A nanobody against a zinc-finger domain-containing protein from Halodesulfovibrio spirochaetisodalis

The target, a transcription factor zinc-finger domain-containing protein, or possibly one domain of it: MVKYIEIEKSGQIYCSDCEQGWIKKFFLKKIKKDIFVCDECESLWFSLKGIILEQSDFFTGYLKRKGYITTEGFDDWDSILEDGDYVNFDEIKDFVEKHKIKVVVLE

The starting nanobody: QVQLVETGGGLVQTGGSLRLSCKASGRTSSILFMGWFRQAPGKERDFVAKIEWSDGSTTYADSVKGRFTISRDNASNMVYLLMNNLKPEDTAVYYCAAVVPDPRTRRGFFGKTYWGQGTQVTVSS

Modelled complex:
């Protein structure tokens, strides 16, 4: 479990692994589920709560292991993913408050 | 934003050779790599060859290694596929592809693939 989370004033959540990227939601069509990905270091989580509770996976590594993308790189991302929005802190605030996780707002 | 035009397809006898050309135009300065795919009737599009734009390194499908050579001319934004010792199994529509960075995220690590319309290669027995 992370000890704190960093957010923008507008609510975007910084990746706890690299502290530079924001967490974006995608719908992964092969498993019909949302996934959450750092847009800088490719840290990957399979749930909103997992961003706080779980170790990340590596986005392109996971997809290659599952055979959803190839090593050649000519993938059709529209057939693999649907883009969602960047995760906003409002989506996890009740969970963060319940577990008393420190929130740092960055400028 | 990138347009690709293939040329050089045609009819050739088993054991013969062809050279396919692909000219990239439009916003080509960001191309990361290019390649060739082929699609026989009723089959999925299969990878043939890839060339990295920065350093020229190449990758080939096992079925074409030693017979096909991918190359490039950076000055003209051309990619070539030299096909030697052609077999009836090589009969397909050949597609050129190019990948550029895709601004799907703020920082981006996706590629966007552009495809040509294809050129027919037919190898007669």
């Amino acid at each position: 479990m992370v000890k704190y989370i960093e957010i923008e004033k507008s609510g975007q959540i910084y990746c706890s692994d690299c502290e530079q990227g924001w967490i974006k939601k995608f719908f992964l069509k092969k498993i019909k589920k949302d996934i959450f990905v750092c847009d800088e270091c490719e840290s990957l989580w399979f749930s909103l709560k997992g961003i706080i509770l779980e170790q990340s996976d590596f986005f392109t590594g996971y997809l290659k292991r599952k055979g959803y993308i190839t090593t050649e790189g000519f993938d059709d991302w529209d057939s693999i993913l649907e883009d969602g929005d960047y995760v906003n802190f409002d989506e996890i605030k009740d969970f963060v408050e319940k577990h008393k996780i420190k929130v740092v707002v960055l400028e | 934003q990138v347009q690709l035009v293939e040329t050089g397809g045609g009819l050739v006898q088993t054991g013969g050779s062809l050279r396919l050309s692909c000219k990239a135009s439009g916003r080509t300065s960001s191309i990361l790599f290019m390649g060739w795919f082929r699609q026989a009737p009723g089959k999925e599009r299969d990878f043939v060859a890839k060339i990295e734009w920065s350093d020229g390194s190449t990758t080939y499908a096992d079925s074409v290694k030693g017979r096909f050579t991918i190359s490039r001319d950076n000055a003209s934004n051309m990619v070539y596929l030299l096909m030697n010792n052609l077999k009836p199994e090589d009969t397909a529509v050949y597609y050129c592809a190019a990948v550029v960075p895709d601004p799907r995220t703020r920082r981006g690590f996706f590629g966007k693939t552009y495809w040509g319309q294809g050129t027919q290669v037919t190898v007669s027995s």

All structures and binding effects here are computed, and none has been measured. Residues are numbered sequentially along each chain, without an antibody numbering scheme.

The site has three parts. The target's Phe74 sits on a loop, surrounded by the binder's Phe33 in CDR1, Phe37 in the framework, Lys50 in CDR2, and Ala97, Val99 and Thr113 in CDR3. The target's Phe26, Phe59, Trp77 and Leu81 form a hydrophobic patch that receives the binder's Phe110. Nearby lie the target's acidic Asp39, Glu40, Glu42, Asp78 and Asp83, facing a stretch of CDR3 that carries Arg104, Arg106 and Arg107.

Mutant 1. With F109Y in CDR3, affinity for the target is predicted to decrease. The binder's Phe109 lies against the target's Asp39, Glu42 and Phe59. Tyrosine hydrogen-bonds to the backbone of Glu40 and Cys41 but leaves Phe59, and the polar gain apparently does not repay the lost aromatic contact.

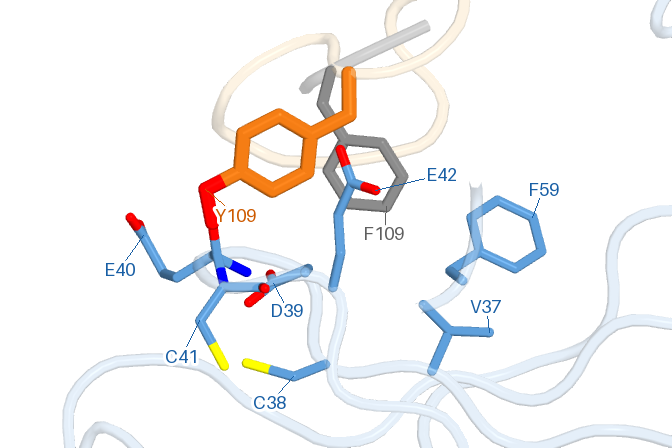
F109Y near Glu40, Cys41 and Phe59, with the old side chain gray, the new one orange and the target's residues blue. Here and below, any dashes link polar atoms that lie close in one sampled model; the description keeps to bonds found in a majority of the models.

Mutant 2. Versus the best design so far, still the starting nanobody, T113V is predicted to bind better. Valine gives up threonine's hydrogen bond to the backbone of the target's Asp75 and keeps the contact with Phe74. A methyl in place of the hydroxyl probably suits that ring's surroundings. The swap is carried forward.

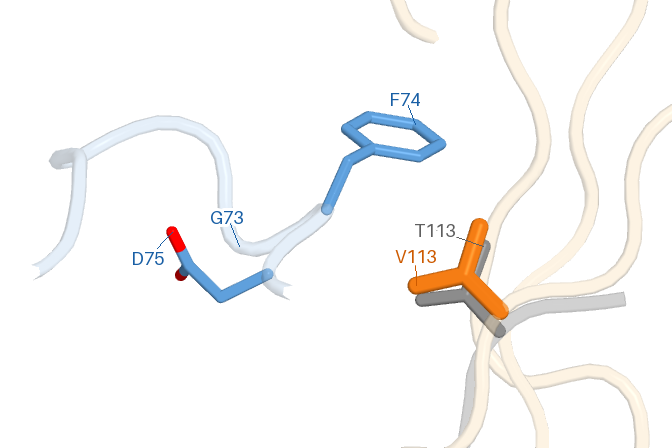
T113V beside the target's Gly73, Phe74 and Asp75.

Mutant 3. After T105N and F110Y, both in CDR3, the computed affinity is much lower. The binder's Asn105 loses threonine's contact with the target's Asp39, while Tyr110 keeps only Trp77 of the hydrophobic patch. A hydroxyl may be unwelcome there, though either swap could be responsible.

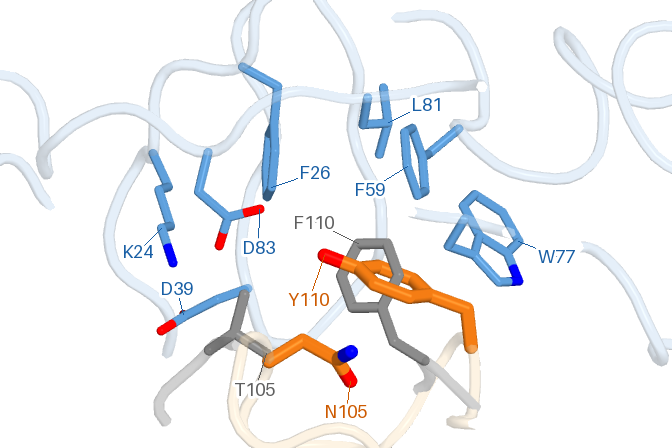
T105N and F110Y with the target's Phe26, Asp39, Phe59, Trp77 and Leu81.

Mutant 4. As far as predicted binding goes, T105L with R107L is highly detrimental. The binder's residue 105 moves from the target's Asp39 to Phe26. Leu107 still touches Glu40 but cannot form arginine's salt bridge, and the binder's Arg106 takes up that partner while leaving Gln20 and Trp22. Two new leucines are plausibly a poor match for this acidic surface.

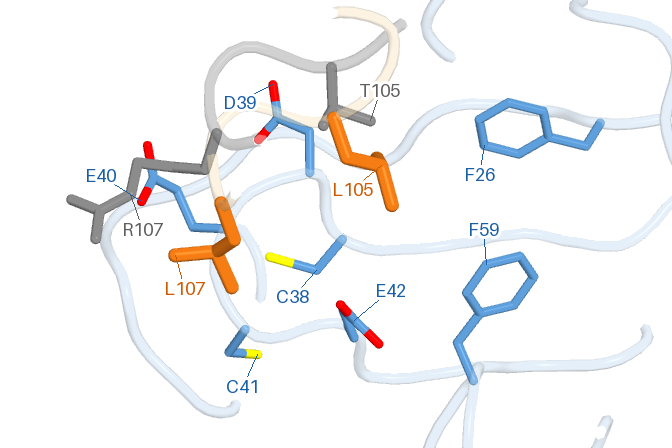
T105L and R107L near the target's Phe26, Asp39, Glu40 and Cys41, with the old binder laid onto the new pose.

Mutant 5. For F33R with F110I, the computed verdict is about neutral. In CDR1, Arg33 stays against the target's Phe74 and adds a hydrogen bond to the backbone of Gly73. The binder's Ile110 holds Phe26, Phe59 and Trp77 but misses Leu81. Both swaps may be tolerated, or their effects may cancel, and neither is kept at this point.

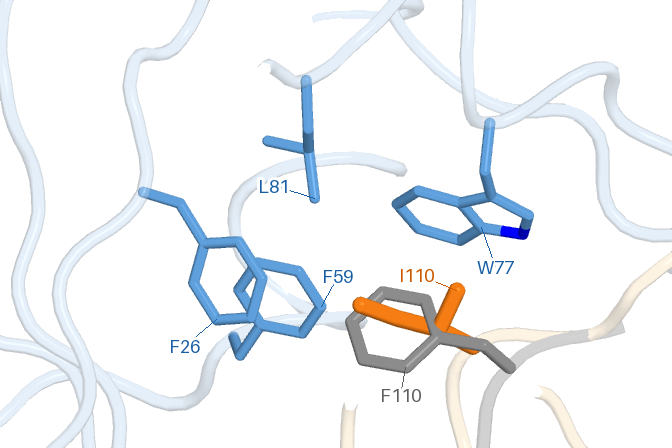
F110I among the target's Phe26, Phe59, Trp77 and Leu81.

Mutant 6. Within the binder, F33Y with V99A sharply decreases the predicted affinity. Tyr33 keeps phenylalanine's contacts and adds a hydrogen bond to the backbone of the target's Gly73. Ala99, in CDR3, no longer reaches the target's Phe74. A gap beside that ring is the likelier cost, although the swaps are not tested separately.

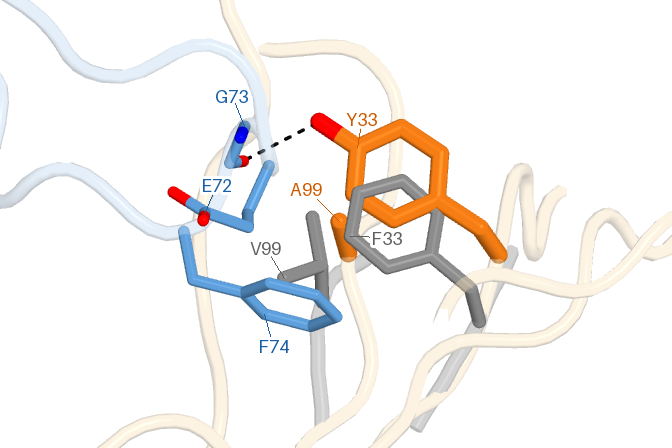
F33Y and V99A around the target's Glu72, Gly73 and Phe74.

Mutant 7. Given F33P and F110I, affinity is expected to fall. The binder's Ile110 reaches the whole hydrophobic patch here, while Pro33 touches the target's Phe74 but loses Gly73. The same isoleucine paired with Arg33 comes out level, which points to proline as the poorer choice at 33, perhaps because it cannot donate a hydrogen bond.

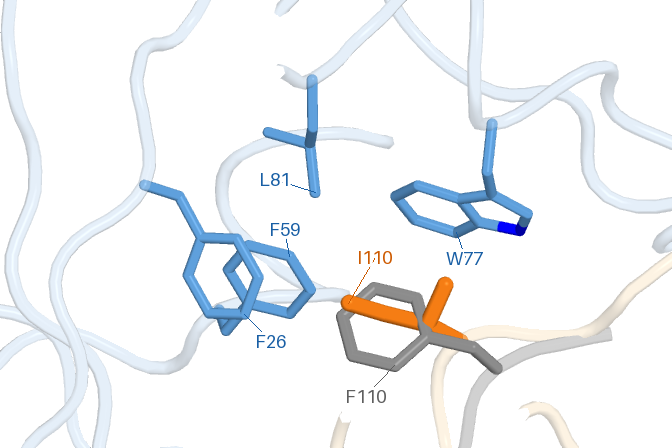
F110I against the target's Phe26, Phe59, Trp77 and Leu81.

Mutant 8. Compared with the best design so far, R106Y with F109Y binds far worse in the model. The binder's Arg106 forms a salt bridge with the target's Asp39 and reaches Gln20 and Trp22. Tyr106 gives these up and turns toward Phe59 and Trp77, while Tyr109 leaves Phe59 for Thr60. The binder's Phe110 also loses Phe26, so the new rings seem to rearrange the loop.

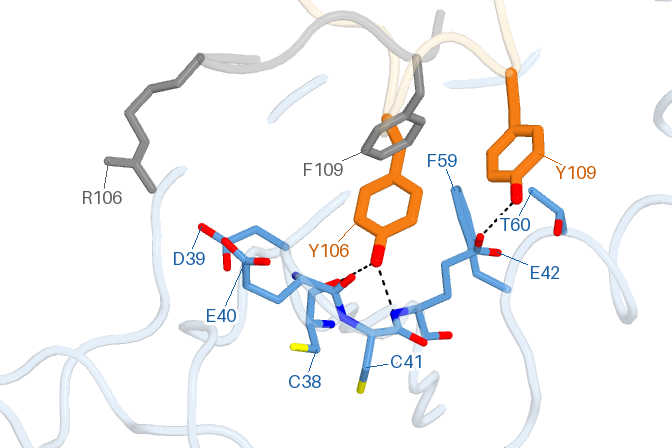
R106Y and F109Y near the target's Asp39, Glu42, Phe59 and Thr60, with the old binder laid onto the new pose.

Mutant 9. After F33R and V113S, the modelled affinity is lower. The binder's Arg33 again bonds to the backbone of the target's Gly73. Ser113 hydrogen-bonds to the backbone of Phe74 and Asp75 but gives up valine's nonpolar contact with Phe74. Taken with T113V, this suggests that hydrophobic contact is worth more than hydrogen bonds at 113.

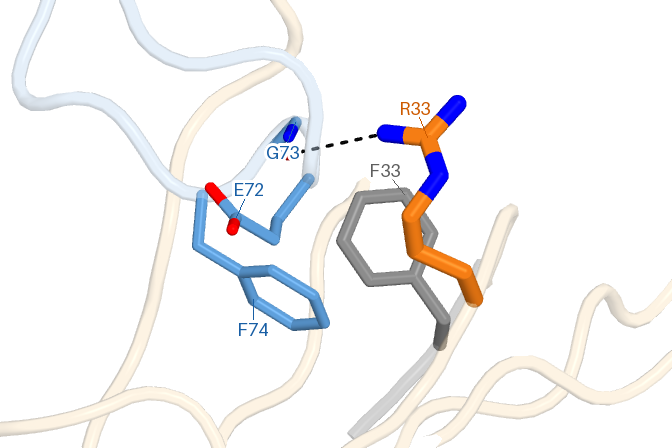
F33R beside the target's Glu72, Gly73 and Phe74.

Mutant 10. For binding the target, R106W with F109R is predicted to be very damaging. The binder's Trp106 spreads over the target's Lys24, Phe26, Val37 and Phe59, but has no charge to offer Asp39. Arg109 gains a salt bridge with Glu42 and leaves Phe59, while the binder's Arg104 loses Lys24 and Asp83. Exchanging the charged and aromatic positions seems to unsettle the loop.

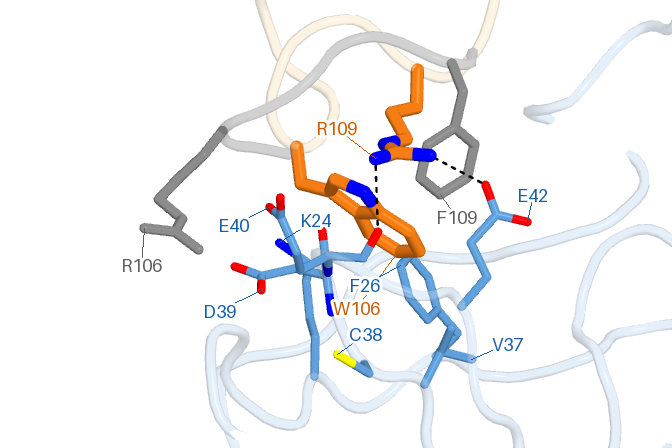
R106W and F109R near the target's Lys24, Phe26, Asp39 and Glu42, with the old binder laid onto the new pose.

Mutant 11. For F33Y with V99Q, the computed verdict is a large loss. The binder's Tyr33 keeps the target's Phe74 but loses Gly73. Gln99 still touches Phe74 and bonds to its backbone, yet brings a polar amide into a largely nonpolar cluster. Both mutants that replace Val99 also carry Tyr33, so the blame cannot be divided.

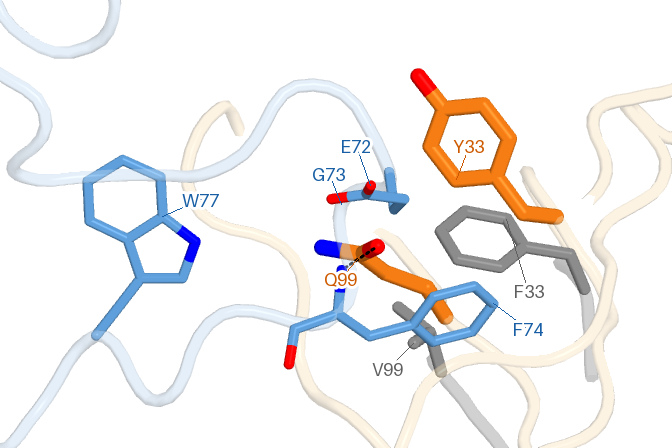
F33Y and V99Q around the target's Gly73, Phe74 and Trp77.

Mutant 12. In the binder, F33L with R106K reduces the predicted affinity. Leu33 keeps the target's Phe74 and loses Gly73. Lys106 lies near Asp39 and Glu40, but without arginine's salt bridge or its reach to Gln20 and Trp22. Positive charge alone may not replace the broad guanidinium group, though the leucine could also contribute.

+---+

WHAT YOU NEED TO DO →
Write out the listing's lines exactly, from its first line through the line that contains "structure tokens, strides", and stop there.

RESPONSE →
A nanobody against a zinc-finger domain-containing protein from Halodesulfovibrio spirochaetisodalis

The target, a transcription factor zinc-finger domain-containing protein, or possibly one domain of it: MVKYIEIEKSGQIYCSDCEQGWIKKFFLKKIKKDIFVCDECESLWFSLKGIILEQSDFFTGYLKRKGYITTEGFDDWDSILEDGDYVNFDEIKDFVEKHKIKVVVLE

The starting nanobody: QVQLVETGGGLVQTGGSLRLSCKASGRTSSILFMGWFRQAPGKERDFVAKIEWSDGSTTYADSVKGRFTISRDNASNMVYLLMNNLKPEDTAVYYCAAVVPDPRTRRGFFGKTYWGQGTQVTVSS

Modelled complex:
């Protein structure tokens, strides 16, 4: 479990692994589920709560292991993913408050 | 934003050779790599060859290694596929592809693939 989370004033959540990227939601069509990905270091989580509770996976590594993308790189991302929005802190605030996780707002 | 035009397809006898050309135009300065795919009737599009734009390194499908050579001319934004010792199994529509960075995220690590319309290669027995 992370000890704190960093957010923008507008609510975007910084990746706890690299502290530079924001967490974006995608719908992964092969498993019909949302996934959450750092847009800088490719840290990957399979749930909103997992961003706080779980170790990340590596986005392109996971997809290659599952055979959803190839090593050649000519993938059709529209057939693999649907883009969602960047995760906003409002989506996890009740969970963060319940577990008393420190929130740092960055400028 | 990138347009690709293939040329050089045609009819050739088993054991013969062809050279396919692909000219990239439009916003080509960001191309990361290019390649060739082929699609026989009723089959999925299969990878043939890839060339990295920065350093020229190449990758080939096992079925074409030693017979096909991918190359490039950076000055003209051309990619070539030299096909030697052609077999009836090589009969397909050949597609050129190019990948550029895709601004799907703020920082981006996706590629966007552009495809040509294809050129027919037919190898007669």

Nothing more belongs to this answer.